QUESTA DEPOSIZIONE RISCHIARA LA TUA ASSENZA
installazione dell’opera per voce di Domenico Brancale

Malformato della voce Domenico Brancale

Sound design Alessandro Gulino

Foto Luca Bolognese

(in collaborazione con Gasparelli Arte Contemporanea,
Teatrino Clandestino e Comune di Bologna Settore Cultura)


 

 

 

 

 

 

 

7 croci di un camposanto lucano, i resti di ciò che fu piantato nel nome della nostra morte. 49 pietre del fiume Agri di questo e un altro fiume dove risuona l’acqua da millenni, scorre e ci vede scorrere, dove siamo rimasti, proprio qui nel solco di una voce, che nessun vento sparpaglia, e nessun vuoto riempie. Sempre una voce deposta sulla pietra. Sempre un silenzio piantato dentro questa croce

La voce è ferma. L’esperienza della poesia di Domenico Brancale sembra sempre vacillare invece di evolversi, si muove per barcollamenti, cadute, strappi e ferite. Ma la voce è ferma. Sempre. Lancinante e ferma. La sua voce non è una voce, ma è una ferita aperta. L’eco di un lamento tanto dignitoso quanto sostanzialmente indecente.
E ora, così cavernosa nel timbro e quindi vuota nella sostanza, risuonante, si confronta ancora di più con la carne dell’essere, l’esperienza della morte. Ma la morte intesa anche come linguaggio e opera. Perché quest’ “opera per voce” altro non è che l’ennesima prova di morte del poeta: come sempre, come è classico. E ora tutto il dettato si eclissa in un buco nero, una croce, simbolo oramai deposto dal suo ruolo di sole, dal suo contesto, l’ossario.
La voce evoca le immagini a sé: simbolo dell’assenza, decanta l’horror vacui, la sfiducia nell’uomo.
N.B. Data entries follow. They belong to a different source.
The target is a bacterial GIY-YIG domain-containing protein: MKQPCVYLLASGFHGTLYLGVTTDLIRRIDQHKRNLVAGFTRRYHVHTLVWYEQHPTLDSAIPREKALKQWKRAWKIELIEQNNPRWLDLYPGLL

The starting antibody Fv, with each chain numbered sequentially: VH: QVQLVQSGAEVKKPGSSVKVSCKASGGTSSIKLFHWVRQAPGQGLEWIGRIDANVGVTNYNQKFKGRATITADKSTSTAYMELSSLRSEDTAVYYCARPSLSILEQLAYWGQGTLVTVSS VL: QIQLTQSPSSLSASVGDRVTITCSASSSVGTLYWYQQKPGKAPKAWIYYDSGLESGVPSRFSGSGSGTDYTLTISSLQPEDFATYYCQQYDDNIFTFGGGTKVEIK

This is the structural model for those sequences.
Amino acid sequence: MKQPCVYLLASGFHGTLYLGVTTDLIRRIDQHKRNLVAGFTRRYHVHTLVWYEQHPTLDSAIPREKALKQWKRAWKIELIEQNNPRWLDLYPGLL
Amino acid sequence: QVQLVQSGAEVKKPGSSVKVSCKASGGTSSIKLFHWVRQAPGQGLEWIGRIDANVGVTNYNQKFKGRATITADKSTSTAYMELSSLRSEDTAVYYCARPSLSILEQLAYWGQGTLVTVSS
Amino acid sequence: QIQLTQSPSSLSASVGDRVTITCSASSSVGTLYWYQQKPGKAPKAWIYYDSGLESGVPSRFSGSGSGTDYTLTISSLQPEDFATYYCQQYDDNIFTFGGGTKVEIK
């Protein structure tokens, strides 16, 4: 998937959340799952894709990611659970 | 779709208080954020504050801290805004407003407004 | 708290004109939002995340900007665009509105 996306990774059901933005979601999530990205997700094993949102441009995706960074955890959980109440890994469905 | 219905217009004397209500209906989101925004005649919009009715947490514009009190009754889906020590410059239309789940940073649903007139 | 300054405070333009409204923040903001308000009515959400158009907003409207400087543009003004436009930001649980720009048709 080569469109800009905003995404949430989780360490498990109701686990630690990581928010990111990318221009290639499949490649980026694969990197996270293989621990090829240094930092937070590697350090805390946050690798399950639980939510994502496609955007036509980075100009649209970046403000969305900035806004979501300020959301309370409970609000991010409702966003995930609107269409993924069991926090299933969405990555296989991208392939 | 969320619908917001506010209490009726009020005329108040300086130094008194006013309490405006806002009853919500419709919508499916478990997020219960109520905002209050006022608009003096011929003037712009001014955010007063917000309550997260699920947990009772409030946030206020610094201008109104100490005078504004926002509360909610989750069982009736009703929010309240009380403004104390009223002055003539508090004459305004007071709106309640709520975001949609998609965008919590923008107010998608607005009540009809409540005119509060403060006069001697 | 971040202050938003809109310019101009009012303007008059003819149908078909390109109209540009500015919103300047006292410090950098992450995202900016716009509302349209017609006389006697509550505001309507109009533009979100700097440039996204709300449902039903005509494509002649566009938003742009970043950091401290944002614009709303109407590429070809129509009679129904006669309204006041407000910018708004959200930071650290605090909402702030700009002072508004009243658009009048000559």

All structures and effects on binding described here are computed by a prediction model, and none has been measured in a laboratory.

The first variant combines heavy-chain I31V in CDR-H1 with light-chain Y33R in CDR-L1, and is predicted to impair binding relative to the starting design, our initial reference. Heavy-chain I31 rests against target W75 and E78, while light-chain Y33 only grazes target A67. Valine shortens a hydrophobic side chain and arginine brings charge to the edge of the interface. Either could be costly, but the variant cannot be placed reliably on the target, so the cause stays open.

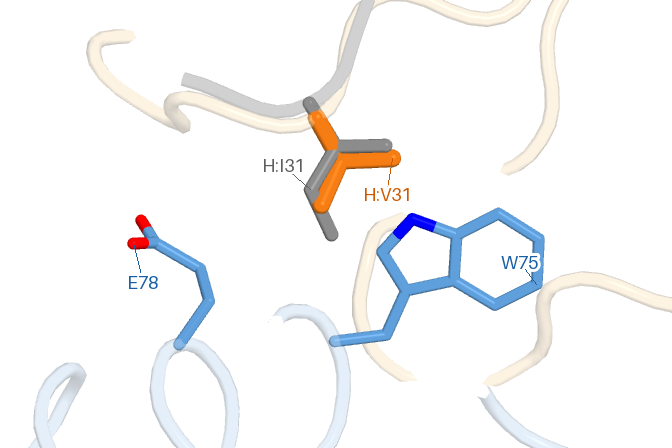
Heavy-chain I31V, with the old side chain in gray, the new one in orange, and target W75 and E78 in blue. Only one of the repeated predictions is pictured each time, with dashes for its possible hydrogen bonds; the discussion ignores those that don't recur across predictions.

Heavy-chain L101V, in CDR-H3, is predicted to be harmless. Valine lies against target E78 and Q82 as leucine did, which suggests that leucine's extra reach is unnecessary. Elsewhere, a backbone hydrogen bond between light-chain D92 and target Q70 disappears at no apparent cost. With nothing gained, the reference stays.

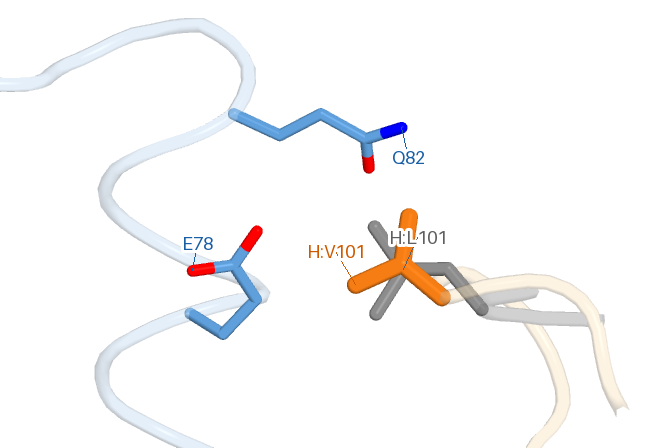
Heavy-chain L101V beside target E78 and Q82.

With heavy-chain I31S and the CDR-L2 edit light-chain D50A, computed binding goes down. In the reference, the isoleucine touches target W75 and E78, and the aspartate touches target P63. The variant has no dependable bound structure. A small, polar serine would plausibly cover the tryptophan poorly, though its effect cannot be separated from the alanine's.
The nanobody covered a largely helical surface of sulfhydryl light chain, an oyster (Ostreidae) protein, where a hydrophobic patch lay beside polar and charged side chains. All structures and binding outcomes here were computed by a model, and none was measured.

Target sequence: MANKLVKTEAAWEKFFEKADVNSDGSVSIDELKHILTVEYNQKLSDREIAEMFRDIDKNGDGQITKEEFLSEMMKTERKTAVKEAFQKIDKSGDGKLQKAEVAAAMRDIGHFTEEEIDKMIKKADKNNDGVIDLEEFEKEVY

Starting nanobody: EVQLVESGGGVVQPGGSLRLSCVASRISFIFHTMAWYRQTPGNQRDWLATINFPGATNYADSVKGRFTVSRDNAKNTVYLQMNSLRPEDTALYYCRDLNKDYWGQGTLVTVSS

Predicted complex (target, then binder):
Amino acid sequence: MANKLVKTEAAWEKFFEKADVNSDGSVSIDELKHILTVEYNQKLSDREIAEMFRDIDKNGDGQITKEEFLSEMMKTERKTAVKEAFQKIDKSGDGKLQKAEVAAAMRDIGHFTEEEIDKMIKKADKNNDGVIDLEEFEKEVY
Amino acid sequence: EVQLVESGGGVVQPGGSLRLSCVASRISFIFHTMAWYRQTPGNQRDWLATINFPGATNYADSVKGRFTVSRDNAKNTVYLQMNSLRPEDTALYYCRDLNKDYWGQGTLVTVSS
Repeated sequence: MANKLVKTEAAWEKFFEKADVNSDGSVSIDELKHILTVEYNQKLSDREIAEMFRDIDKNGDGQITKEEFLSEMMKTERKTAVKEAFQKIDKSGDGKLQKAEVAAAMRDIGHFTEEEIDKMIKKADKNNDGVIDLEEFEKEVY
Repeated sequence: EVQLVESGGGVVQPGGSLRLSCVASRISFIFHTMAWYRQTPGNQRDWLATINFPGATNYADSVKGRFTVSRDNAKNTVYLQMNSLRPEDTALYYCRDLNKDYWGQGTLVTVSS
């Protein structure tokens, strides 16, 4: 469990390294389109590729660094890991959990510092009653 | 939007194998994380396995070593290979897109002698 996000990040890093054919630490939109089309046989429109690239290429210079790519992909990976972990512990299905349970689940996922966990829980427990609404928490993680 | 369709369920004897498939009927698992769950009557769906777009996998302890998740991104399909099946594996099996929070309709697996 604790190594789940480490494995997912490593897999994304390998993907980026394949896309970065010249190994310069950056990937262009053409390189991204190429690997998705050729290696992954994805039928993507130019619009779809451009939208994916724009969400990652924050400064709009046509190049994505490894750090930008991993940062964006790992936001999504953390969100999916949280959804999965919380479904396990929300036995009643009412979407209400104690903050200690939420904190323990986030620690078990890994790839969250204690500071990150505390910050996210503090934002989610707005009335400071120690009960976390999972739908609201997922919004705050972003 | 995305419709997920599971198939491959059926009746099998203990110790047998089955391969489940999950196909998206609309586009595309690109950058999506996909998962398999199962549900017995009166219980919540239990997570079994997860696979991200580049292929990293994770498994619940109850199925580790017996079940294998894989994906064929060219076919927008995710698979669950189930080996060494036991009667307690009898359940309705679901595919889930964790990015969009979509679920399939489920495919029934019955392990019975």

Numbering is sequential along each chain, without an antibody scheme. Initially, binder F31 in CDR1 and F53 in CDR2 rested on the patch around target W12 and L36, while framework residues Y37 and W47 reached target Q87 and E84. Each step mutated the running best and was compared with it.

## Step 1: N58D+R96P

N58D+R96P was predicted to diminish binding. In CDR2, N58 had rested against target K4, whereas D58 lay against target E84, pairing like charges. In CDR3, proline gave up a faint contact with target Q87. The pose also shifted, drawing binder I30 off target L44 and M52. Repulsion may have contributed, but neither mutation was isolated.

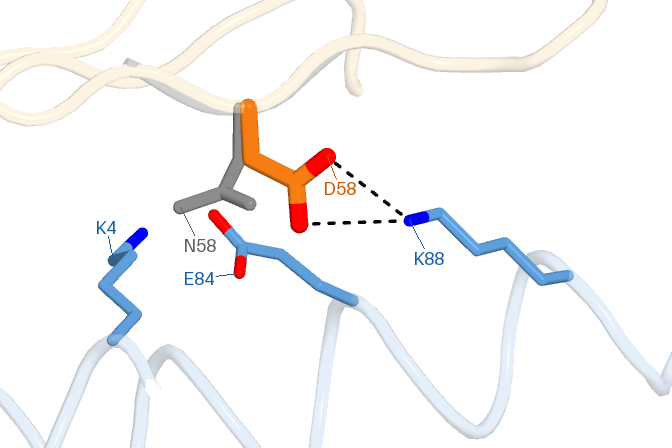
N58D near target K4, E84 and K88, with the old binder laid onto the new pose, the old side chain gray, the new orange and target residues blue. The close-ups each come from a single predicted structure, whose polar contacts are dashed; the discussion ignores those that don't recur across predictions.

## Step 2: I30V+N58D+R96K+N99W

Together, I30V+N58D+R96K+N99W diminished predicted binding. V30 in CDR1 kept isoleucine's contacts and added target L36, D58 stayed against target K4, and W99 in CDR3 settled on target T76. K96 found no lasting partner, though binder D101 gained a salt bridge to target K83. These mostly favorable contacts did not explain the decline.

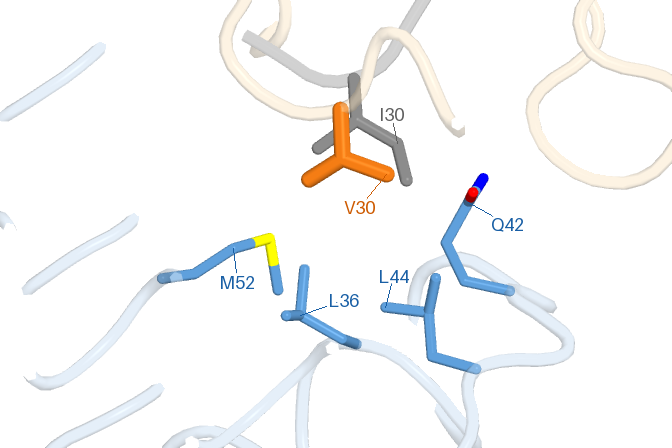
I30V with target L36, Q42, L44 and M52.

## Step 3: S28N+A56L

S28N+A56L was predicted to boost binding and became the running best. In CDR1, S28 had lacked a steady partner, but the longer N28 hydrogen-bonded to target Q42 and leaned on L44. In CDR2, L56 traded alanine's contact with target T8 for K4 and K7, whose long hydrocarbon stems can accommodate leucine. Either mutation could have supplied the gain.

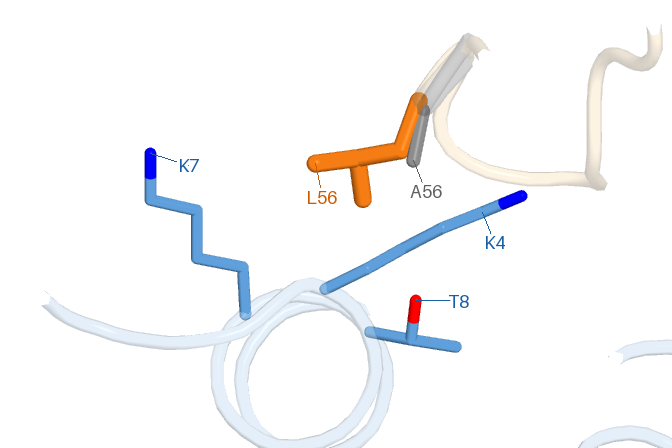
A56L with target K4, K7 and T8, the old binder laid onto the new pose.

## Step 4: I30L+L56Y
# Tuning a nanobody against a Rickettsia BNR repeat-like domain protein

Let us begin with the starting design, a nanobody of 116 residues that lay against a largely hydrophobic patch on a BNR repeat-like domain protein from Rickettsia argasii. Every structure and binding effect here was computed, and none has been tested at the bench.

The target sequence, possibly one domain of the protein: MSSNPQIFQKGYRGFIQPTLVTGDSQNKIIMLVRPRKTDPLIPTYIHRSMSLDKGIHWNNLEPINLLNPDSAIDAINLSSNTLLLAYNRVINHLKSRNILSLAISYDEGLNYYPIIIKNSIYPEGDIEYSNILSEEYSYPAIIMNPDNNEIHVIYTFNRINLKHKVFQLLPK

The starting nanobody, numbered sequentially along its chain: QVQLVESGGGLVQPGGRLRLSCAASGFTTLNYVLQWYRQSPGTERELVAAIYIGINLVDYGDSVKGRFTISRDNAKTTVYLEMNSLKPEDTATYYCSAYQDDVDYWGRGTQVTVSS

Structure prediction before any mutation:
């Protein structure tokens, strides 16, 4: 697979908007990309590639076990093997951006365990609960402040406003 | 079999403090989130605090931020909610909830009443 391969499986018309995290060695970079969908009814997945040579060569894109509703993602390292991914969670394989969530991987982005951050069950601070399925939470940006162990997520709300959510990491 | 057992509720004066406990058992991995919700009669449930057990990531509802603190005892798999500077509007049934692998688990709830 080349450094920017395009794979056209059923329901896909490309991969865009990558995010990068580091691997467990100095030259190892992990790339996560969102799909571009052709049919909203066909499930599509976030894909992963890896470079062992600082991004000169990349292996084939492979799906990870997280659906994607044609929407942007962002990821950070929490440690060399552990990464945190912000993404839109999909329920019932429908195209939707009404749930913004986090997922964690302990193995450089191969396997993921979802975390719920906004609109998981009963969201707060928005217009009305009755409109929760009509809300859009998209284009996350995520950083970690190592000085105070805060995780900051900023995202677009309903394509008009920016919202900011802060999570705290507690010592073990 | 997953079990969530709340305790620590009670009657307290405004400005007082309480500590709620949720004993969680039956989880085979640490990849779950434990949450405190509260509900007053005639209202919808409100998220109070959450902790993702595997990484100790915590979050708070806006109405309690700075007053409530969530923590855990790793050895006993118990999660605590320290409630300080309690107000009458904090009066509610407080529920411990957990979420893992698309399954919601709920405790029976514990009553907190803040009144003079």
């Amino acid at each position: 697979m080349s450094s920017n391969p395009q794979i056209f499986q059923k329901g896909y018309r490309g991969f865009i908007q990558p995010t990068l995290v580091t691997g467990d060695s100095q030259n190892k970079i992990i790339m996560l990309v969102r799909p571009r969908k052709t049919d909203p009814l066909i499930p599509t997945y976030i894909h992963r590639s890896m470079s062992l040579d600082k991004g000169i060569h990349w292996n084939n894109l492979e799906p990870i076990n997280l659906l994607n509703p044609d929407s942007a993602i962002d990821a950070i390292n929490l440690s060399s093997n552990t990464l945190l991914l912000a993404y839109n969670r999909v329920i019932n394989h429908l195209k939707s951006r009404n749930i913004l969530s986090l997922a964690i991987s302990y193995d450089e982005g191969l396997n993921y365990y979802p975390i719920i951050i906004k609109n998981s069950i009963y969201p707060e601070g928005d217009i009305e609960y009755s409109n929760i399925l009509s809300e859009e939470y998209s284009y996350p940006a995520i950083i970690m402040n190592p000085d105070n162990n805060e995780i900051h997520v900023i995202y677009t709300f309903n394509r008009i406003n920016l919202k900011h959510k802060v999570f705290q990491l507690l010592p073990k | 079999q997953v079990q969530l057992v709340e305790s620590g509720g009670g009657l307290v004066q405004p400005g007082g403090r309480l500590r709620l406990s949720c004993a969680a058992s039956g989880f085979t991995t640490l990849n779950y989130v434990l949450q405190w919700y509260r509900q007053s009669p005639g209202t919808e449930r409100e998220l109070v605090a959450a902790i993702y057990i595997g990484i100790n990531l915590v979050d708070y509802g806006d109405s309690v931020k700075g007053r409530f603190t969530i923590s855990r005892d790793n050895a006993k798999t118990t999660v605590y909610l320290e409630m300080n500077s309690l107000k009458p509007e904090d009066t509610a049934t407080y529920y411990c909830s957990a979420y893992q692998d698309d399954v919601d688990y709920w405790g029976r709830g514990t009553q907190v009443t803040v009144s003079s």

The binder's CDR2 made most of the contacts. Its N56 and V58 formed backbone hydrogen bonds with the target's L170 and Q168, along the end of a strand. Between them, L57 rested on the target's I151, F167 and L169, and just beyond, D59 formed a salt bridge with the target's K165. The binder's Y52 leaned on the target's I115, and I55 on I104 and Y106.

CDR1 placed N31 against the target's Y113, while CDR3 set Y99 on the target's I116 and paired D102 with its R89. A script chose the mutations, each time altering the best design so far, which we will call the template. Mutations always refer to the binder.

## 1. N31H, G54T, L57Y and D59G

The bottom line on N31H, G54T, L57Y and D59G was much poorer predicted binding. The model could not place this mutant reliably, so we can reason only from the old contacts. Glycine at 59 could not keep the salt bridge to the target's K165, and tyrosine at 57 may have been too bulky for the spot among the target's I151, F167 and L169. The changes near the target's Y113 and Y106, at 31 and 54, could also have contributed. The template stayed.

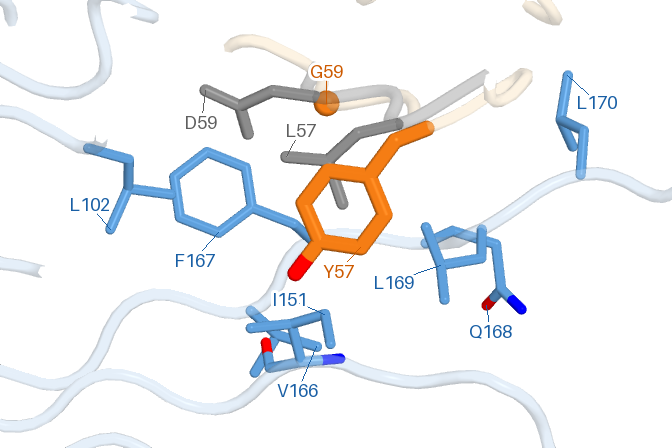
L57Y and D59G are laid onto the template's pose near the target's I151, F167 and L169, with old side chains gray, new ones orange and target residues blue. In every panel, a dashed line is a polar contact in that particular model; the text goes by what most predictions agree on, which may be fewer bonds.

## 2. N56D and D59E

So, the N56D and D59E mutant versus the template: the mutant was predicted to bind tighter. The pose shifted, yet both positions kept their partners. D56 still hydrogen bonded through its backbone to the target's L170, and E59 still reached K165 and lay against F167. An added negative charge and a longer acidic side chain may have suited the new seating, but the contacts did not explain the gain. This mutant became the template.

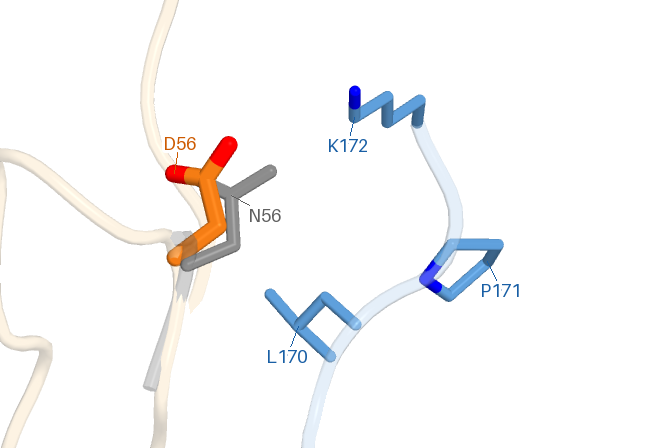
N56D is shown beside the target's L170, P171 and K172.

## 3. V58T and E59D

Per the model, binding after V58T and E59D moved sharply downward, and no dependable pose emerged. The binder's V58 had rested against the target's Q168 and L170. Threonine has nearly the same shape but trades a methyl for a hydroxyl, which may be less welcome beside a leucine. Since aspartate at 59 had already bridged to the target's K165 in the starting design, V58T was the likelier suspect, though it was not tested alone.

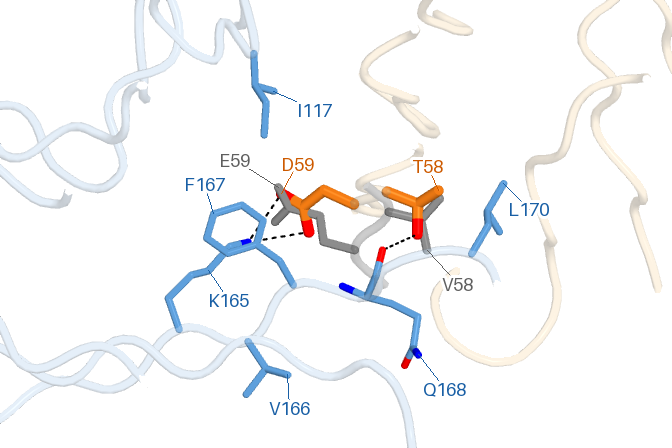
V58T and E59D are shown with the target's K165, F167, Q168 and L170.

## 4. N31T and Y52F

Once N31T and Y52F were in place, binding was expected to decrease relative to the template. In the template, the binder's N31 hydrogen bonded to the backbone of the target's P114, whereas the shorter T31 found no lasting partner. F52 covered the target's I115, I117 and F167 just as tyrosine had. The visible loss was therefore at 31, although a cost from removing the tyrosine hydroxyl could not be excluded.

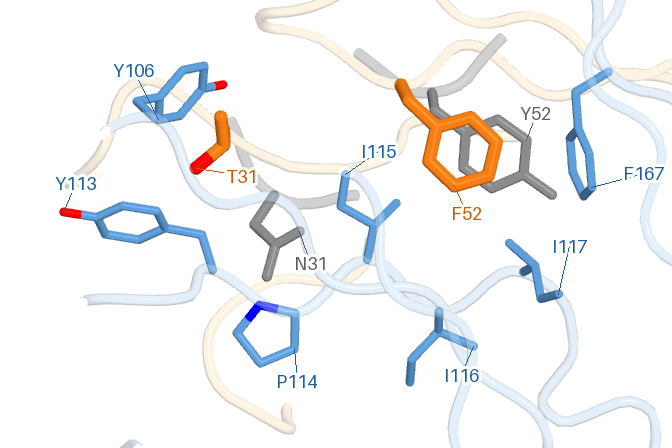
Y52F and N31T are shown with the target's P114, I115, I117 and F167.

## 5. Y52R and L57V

Un poeta che manca la sua voce fin dalla nascita chiede l’assoluzione e la condanna

 

I’ere nu silenzie ianghe di milliche
culle c’ a lla tavele
si spartìje ’a vita noste
e nisciune
nemmene ppi scange
avesse pupetàte nd’o ’recchie di cull’ate

Gozàmene
ne ne nzimppàte daìnte

Era un silenzio bianco di mollica / quello che a tavola / si spartiva la vita nostra / e nessuno / nemmeno per sbaglio / avrebbe sussurrato alle orecchie dell’altro // Alziamoci  / ci hanno murati dentro

*

Sei venuta incontro a me
senz’alcun timore
calda più del sole
che non diserta il mare di vuoto
che come te non ha lacci
o come me
sempre

Rimasta sul braciere
la tua lama marchiava ogni istante

Mi affilavo per sempre

Questo lo strazio
questo l’ossario del nostro amore

 

da L’ossario del sole (Passigli, 2007)

 

 

Domenico Brancale è nato in Lucania. Ha pubblicato Cani e porci (Ripostes, 2001); Canti affilati (Franco Masoero Edizioni d’arte, 2003) e Frantoi di luce (Mavida, 2006) con inchiostri di Hervé Bordas; L’ossario del sole (Passigli editori, 2007).  Nel 2005 è apparsa una cartella di foto Brace (Prova d’Artista) con Giacinto Cerone, e un libro d’artista Viaggiare (CTL) con Clemens-Tobias Lange. È uno dei fondatori del libro-rivista di poesia e arte ’a camàsce (CTL).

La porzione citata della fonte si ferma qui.